I find myself constantly forgetting this and constantly being reminded. This last Monday at my outpatient clinic appointment, I learned that my blood counts were low for the first time since my diagnosis from the three new chemotherapy drugs that I was given on "consolidation phase" day one. It explains why, the previous week, I was feeling so run down, spending most of my time in bed and getting winded doing even the simplest tasks like showering. I'm also now neutropenic for the first time since my diagnosis, meaning we have to be very careful about my infection risk.
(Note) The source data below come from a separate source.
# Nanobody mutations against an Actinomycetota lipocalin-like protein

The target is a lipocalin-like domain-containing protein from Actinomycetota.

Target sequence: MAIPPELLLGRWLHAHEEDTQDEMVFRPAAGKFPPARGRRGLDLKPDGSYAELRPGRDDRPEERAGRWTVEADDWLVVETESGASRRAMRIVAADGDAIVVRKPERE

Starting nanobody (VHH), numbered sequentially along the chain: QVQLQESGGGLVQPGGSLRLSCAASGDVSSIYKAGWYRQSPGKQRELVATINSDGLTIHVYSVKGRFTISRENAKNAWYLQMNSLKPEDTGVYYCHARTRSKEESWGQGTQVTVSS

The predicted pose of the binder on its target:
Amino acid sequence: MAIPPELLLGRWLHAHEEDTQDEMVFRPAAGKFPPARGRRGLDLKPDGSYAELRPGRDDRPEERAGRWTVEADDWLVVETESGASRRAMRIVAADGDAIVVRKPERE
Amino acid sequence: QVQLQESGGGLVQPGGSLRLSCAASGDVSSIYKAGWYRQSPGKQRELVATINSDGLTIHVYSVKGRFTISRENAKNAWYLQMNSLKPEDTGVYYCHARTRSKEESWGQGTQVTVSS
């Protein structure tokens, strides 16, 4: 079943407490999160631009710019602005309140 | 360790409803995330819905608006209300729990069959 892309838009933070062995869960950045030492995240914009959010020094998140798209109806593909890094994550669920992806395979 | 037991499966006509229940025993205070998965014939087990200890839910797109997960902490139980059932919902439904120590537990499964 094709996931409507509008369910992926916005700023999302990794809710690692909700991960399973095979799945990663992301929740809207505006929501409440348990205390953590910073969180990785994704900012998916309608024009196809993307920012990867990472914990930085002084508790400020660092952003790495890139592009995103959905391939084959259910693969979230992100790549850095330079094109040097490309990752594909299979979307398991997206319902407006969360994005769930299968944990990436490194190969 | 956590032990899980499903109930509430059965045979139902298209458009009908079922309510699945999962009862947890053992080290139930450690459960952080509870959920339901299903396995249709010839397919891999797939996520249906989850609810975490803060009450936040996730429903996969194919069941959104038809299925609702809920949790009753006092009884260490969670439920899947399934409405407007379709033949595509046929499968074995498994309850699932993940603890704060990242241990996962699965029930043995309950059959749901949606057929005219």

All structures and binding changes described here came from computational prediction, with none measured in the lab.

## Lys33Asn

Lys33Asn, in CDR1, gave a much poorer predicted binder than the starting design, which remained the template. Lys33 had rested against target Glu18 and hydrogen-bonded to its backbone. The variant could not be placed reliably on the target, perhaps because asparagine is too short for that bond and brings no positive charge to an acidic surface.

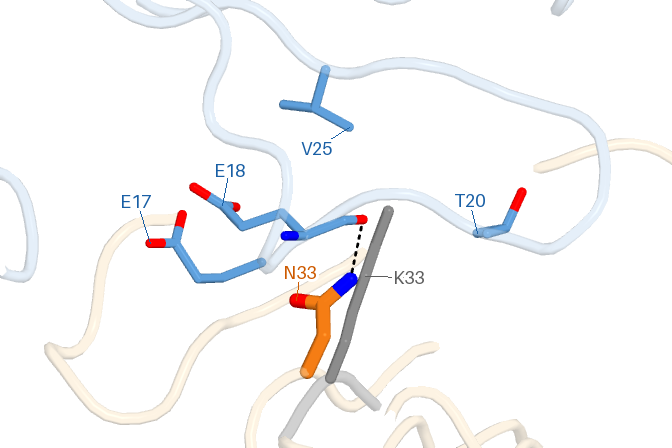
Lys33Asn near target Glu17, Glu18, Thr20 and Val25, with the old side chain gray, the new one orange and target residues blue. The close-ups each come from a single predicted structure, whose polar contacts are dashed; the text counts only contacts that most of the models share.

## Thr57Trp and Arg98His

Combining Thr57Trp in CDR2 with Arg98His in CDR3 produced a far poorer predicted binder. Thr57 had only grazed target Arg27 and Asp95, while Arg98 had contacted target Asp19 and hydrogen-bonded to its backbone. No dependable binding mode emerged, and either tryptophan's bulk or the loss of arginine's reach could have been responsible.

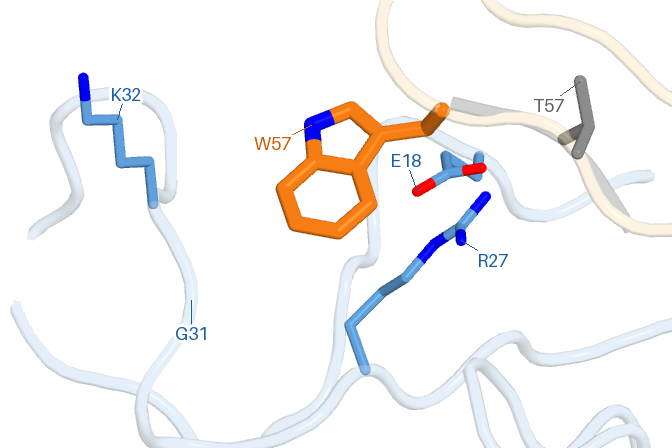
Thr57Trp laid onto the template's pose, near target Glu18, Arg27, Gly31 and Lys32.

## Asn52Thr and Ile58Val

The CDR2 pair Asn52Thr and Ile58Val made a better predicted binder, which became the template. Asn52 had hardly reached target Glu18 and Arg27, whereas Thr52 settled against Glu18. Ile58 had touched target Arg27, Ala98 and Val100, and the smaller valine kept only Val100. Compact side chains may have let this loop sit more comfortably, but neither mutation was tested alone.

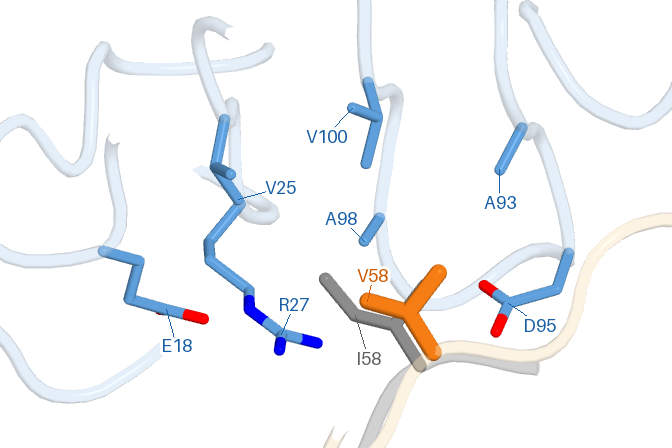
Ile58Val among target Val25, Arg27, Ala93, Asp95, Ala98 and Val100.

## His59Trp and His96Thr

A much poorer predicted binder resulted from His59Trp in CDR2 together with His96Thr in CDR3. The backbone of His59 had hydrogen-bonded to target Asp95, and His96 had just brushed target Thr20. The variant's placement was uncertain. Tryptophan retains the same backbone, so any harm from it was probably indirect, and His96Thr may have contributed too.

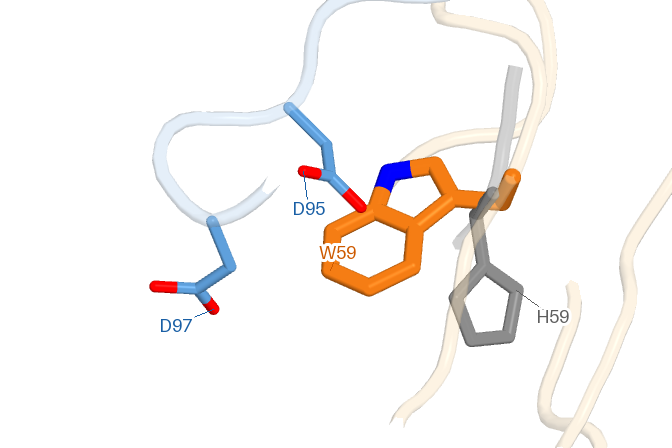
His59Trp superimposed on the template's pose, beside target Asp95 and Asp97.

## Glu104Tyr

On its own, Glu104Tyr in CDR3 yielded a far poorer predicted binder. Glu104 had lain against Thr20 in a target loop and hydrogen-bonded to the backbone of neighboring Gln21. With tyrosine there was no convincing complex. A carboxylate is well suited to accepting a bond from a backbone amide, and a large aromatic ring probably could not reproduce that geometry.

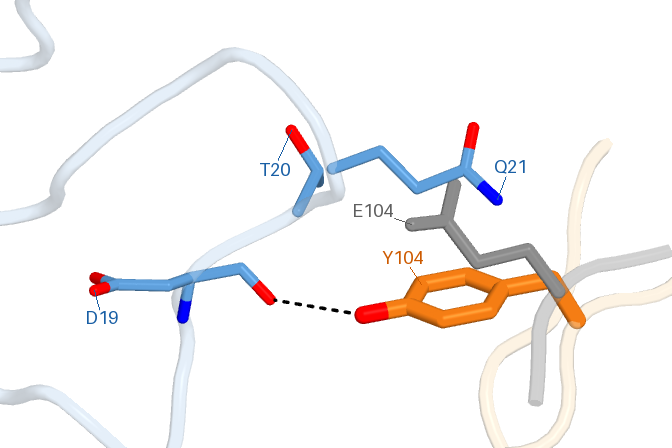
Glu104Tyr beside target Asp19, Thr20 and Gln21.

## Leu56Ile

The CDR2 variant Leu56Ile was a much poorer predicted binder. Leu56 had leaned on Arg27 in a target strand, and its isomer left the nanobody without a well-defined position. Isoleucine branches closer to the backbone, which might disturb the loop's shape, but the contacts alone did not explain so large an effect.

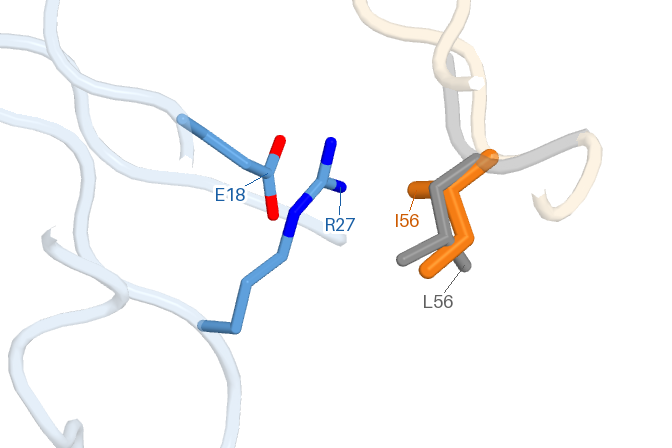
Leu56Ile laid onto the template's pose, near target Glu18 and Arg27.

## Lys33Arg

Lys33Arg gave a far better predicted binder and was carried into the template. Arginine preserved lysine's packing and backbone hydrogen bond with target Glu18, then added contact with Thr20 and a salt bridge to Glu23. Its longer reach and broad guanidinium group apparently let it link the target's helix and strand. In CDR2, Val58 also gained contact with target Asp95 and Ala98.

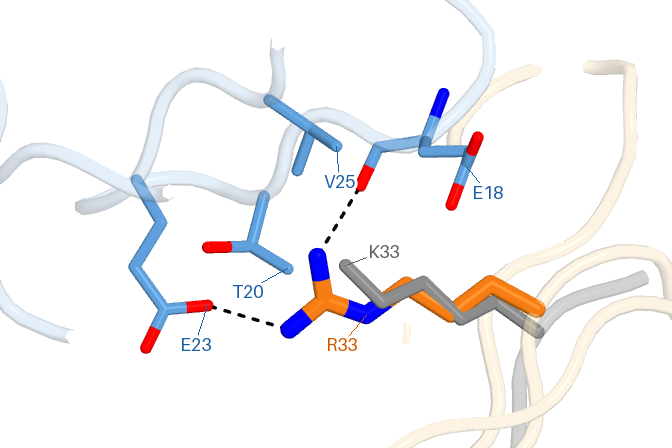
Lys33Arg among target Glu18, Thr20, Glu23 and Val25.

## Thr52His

This also meant that my planned intrathecal chemo I was supposed to receive Monday would need to be pushed until next week - which my doctors told me would be just fine... assuming that I was COVID negative. Oh yeah, my blood levels had dropped low enough, that my doctors were concerned it might not just be from the chemo, but maybe I had somehow caught COVID. So I was tested for COVID on Monday and, thankfully, on Tuesday learned it was negative.

Also, in order raise my hemoglobin levels, I was given a blood transfusion on Monday as well. Thankfully, largely in part to that, I've had a lot more energy these last couple of days, allowing me to finally publish this blog (which I've been attempting to do since the first week of being home).

Things could always be worse.

This has echoed in my brain since my treatment started. As I write that last section, I realize how lucky I am especially compared to the stories I've heard in the last few weeks from other cancer patients.

I was only in the hospital for 10 days. I'm able to do my treatment as an outpatient. This was the first time things haven't really gone to plan in my treatment - after 6 straight weeks of things pretty much going to plan. Most of my symptoms have been fairly manageable. I haven't had to worry about my health insurance or losing my job.

I routinely am counting my blessings and knocking on wood.

Thankfully, Anna reminds me that on days which do suck, I'm allowed to be pissed. I'm allowed to wonder "why me". Everyone has good days and bad days. Lately, it feels like we've had more bad days than good, but it's all relative. There's always someone out there that's had a worse day and someone that's had a better day. The best we can do is remind ourselves of that without invalidating our own emotions.

And speaking of counting my blessings - to all of my family and friends reading this, thank you. Thank you for reading this, for thinking of me, and supporting me. I'm so lucky to have people like you in my life. We'll get through this, together.

One of the new chemos that's a part of this phase is given as a shot in my arm, which Anna has the luxury of doing! I'm told I need to be nice to her on these days.